Während zunächst noch das westliche Tief die Oberhand hat, ist für Deutschland
das östlichere Tiefdruckgebiet ausschlaggebend. Letzteres befindet sich derzeit
mit einem Kerndruck von unter 1008 hPa über Österreich und verlagert sich in
weiterer Folge nordwärts. Dort legt es sich in der Nacht auf Dienstag über die
Mitte des Landes.

Mit der Verlagerung der Druckgebilde verschiebt sich auch der
Niederschlagsschwerpunkt. Dieser erstreckt sich derzeit noch von Bayern/Baden
Württemberg, über Hessen bis nach NRW. In der Nacht verlagert sich der
Schwerpunkt der Niederschläge nach Bayern und in die Mitte des Landes. Schaut
man sich die verschiedenen Modelllösungen und Ensembleverfahren an, so
kristallisiert sich ein Maximum der Niederschläge etwa im Zeitbereich Mo18UTC
bis Di12UTC heraus, der von Teilen Frankens (breiter Streifen von Nürnberg
ausgehend) bis zum Thüringer Schiefergebirge/Thüringer Wald, weiter bis zur Rhön
reicht. In diesen Regionen sind im besagten Zeitraum Niederschlagsmengen
zwischen 20 und 35 l/qm vorhergesagt, lokal eng begrenzt werden auch die 40 l/qm
in den verschiedenen Modellen überschritten. Besonders viel Niederschlag bringt
das ICON_Nest 06 UTC, mit lokal mehr als 50 l/qm, was theoretisch sogar einer
Unwetterwarnung bedürfte. Allerdings wird der Schwerpunkt deutlich weiter
südlich gerechnet, als von GFS und ECMWF. Das französische Arome zeigt den
Niederschlagsschwerpunkt sogar noch weiter im Süden. Im neuesten ICON_Nest 12
UTC Lauf wird der meiste Niederschlag wieder etwas weiter im Norden
prognostiziert, allerdings nicht nach Thüringen ausgreifend.

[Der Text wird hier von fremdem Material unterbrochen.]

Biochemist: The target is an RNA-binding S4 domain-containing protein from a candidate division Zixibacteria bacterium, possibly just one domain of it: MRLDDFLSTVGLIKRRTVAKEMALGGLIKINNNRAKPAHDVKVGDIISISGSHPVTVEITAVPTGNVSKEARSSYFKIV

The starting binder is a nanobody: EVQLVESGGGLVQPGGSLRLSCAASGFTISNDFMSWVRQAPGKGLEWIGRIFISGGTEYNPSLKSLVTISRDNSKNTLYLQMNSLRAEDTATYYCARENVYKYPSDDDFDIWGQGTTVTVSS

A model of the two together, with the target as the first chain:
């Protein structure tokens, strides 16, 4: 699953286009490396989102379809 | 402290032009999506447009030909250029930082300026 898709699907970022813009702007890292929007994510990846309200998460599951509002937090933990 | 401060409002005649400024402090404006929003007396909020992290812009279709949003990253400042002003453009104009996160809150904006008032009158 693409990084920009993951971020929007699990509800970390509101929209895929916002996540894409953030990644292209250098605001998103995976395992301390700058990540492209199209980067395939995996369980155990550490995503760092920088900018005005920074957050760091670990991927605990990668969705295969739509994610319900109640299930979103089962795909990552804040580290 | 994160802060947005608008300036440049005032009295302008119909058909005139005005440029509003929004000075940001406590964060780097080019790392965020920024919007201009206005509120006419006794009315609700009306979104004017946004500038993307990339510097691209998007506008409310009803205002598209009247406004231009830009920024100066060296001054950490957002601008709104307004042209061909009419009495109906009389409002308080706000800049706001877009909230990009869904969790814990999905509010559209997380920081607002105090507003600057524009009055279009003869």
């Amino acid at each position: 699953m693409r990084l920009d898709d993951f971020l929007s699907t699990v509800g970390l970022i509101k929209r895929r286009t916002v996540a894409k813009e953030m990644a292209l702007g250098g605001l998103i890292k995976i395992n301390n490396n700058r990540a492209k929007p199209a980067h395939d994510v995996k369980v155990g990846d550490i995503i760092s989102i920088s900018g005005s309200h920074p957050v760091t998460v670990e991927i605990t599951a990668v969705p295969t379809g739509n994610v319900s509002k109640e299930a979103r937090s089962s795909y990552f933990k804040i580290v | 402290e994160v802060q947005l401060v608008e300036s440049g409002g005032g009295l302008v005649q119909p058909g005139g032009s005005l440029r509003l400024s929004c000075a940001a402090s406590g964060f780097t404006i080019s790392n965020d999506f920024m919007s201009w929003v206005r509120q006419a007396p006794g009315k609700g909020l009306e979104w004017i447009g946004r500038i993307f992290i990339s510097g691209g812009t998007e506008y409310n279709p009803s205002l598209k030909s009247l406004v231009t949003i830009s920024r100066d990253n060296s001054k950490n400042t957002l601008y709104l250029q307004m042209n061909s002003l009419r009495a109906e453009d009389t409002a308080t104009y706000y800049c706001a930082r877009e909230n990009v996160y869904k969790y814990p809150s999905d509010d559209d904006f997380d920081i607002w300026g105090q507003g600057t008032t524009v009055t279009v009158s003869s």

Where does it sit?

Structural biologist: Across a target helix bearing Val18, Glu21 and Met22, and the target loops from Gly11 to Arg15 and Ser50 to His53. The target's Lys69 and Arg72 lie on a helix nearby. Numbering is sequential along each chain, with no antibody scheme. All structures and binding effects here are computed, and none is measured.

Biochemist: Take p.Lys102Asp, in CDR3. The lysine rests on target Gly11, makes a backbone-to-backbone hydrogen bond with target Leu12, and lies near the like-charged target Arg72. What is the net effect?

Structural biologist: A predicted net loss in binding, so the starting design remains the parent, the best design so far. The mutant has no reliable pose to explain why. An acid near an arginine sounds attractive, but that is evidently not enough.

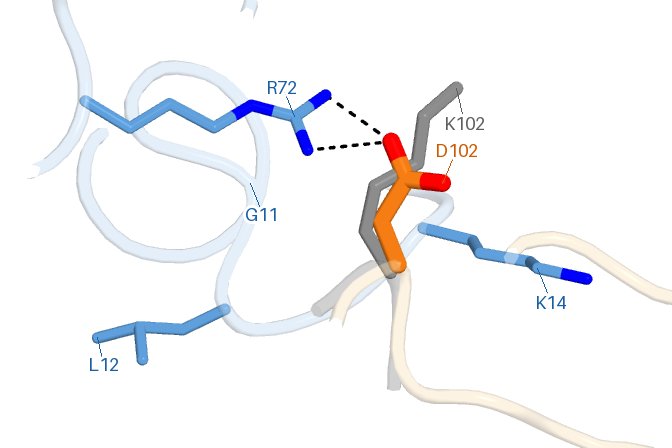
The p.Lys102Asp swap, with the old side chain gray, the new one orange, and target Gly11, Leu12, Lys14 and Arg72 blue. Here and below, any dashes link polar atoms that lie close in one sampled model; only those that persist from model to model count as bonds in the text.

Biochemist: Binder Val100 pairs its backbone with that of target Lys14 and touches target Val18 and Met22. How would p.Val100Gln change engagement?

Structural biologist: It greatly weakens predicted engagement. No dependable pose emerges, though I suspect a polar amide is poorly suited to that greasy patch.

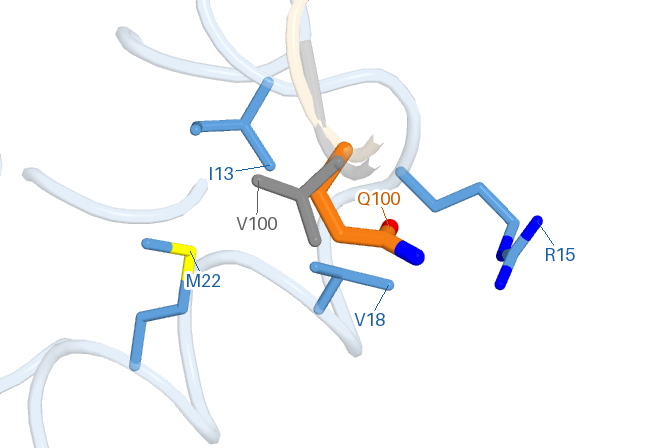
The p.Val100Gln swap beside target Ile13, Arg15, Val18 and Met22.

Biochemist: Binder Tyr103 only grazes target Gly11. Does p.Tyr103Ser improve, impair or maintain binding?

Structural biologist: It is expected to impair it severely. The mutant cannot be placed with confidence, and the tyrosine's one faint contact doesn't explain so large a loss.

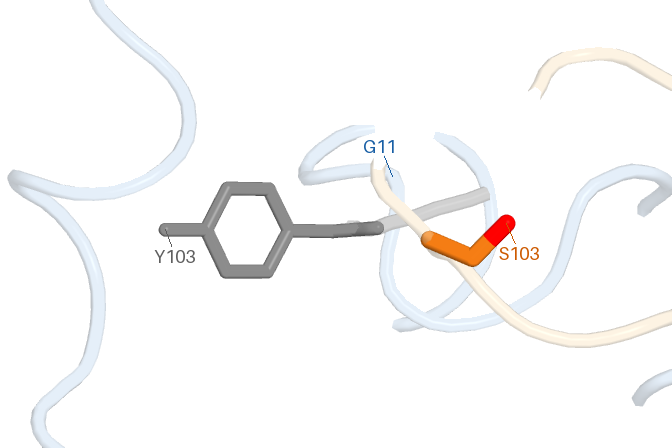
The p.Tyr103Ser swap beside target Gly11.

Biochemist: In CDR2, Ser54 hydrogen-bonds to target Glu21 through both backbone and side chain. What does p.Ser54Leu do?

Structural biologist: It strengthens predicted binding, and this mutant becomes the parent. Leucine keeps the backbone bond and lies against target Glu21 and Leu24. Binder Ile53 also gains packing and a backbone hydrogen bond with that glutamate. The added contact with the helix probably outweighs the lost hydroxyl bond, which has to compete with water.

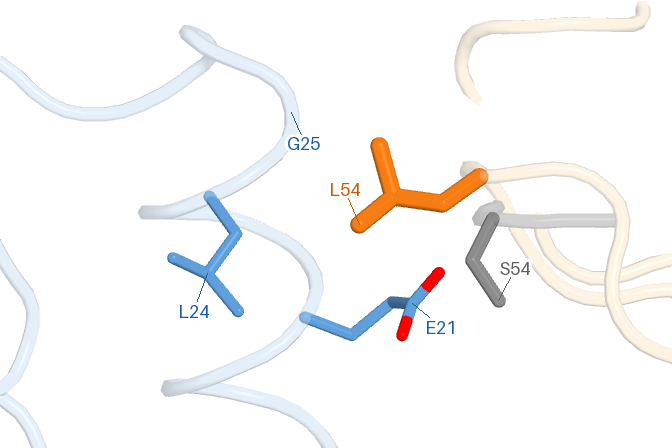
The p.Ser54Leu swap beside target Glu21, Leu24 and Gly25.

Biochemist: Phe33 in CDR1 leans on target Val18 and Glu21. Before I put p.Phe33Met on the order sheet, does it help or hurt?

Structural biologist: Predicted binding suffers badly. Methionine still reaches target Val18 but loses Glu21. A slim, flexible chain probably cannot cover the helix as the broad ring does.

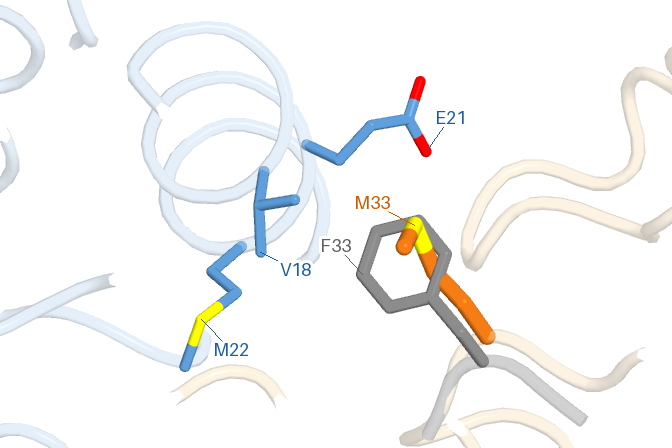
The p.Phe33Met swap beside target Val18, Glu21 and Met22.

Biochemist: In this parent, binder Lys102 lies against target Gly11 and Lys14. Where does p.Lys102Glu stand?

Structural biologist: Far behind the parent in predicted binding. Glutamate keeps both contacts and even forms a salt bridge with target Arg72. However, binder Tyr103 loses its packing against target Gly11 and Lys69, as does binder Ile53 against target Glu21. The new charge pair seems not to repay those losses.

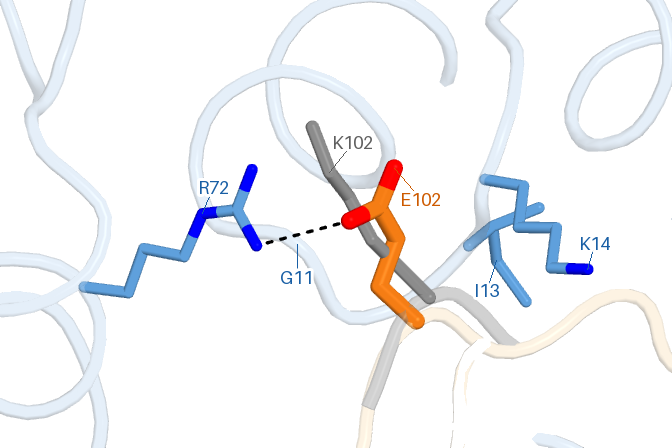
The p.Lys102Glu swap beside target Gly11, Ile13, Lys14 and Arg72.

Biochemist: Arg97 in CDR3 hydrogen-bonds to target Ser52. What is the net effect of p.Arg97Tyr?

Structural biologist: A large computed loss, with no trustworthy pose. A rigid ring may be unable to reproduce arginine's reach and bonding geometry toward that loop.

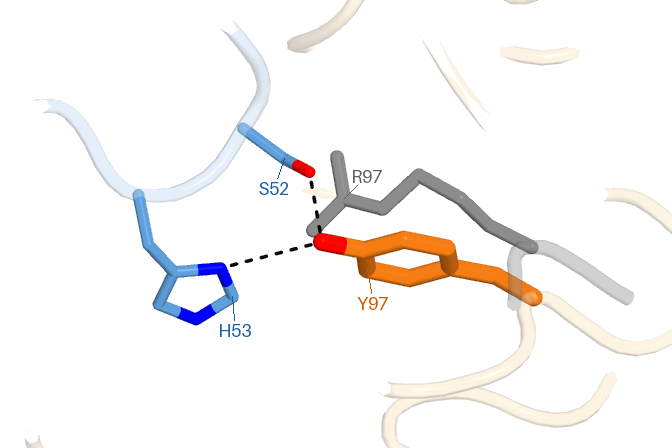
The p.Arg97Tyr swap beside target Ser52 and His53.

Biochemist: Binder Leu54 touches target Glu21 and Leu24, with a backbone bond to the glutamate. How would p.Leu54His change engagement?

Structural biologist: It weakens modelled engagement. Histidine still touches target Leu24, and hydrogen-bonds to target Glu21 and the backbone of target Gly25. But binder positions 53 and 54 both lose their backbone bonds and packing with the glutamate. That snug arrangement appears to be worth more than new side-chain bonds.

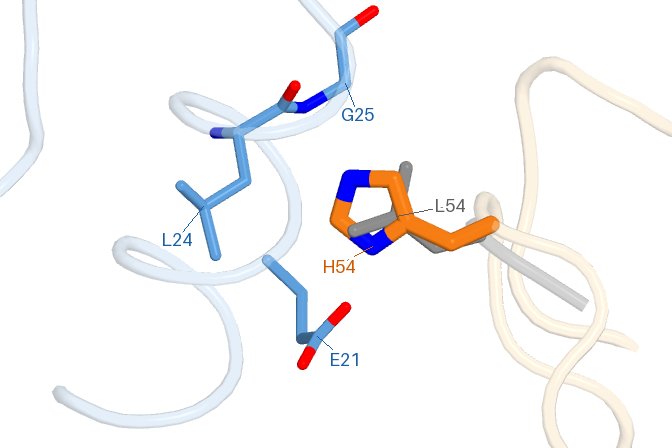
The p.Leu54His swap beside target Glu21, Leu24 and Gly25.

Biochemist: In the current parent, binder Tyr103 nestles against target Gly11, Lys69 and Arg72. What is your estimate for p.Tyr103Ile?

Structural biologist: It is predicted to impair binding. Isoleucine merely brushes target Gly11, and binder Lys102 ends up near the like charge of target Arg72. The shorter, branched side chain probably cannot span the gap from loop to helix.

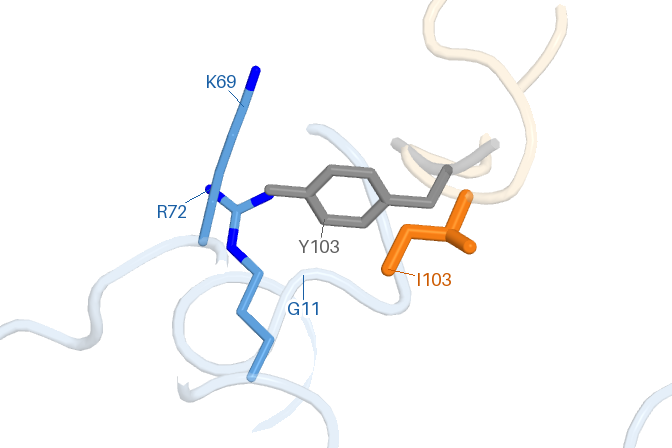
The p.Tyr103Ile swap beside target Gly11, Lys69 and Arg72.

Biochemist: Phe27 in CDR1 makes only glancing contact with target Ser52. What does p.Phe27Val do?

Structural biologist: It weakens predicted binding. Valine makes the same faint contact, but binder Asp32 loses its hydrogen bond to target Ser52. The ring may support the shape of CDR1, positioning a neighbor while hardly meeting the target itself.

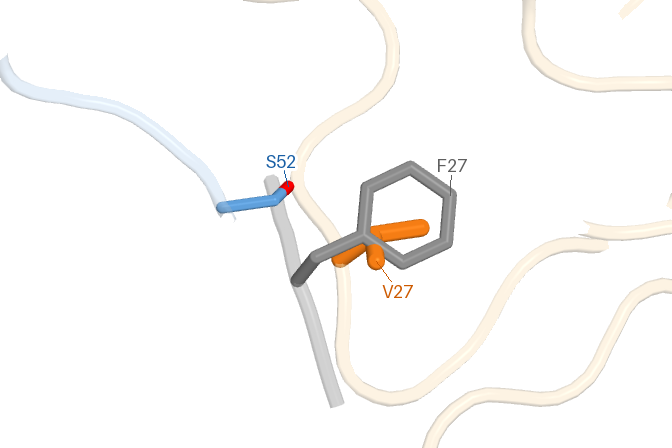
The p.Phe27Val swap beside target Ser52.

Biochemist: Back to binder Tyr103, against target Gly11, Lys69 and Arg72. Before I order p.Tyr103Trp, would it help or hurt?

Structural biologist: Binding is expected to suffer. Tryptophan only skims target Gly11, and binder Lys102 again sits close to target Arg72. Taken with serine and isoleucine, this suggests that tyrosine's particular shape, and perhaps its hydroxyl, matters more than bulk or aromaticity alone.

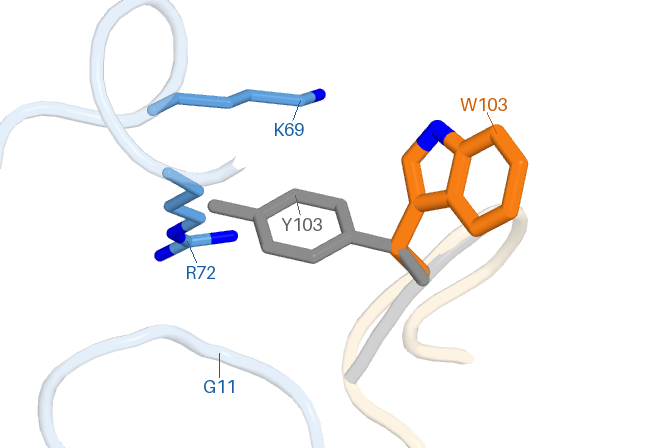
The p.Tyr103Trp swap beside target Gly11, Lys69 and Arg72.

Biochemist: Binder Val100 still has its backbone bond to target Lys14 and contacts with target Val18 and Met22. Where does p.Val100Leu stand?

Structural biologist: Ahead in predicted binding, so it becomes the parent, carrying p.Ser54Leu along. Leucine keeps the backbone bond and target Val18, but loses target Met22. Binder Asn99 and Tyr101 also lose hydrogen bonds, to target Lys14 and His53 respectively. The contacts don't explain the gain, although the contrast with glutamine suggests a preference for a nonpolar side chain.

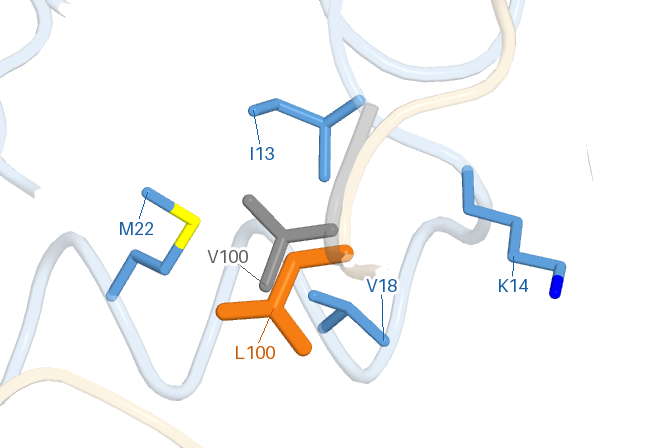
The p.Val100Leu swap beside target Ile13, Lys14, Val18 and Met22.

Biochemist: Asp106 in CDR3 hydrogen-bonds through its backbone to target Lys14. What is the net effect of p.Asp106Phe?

Kurzum ... man wird wohl um eine markante Dauerregenwarnung nicht herumkommen.
Allerdings sollten wenn möglich mit Berücksichtigung der 12 UTC Läufe versucht
werden die Region nicht zu großflächig zu bewarnen, sondern zunächst die Gebiete
mit der besten Übereinstimmung zwischen der verschiedenen Modellen abzuwarnen
und bei Bedarf später weitere Regionen noch hinzu zu nehmen. Damit sollte man
auch der Tatsache Rechnung tragen, dass auch innerhalb einzelner Modell noch
größere Unsicherheiten zwischen den verschiedenen Membern bestehen. So
beispielsweise das ECMWF. Betrachtet man dort einen Gitterpunkt in der
betroffenen Region, so ergibt sich eine große Schwankungsbreite von 5 bis 35
l/qm in 24 h (SOT). Eine markante Warnung sollte dabei auch mit Hinblick auf den
Rest der Modell- und Ensemblewelt allemal ausreichen.

Direkt am östlichen Alpenrand liegt die Schneefallgrenze bei etwa 1000 m. Somit
kommt in den höheren Lagen in der Nacht auch etwas Neuschnee zusammen. Für mehr
als 2 bis 7 cm, in Staulagen maximal 15 cm, sollte es aber nicht reichen. Zudem
lassen die Niederschläge im Südbayern in der zweiten Nachthälfte schon wieder
deutlich nach.

Der Wind der tagsüber vor allem im Osten und Norden stark böig unterwegs war, an
den Küsten auch mit stürmischen Böen, wird sich mit Verlagerung des Bodentiefs
sowie tagesgangbedingt deutlich abschwächen. In den Nachtstunden sollten davon
allenfalls noch die Küstenregionen mit Bft 7 aus Ost betroffen sein.

Dienstag ... bleibt in der Höhe die Dipolstruktur erhalten. Das eine Höhentief
liegt über Frankreich, während das für Deutschland wesentlich interessantere
zweite Höhentief über der Mitte des Landes zu finden ist. Das dazu gehörige
Bodentief übernimmt mittlerweile auch die dominantere Position im
Bodendruckfeld. Die Niederschläge über der breiten Mitte halten folglich an,
sodass auch die Dauerregensituation in der oben beschriebenen Region fortdauert.
In der zweiten Tageshälfte lassen die Regenfälle über der Mitte nach und die
Niederschläge greifen nun auch in den Norden des Landes aus. Warnrelevante
Niederschlagssummen werden dabei allerdings nicht mehr erreicht.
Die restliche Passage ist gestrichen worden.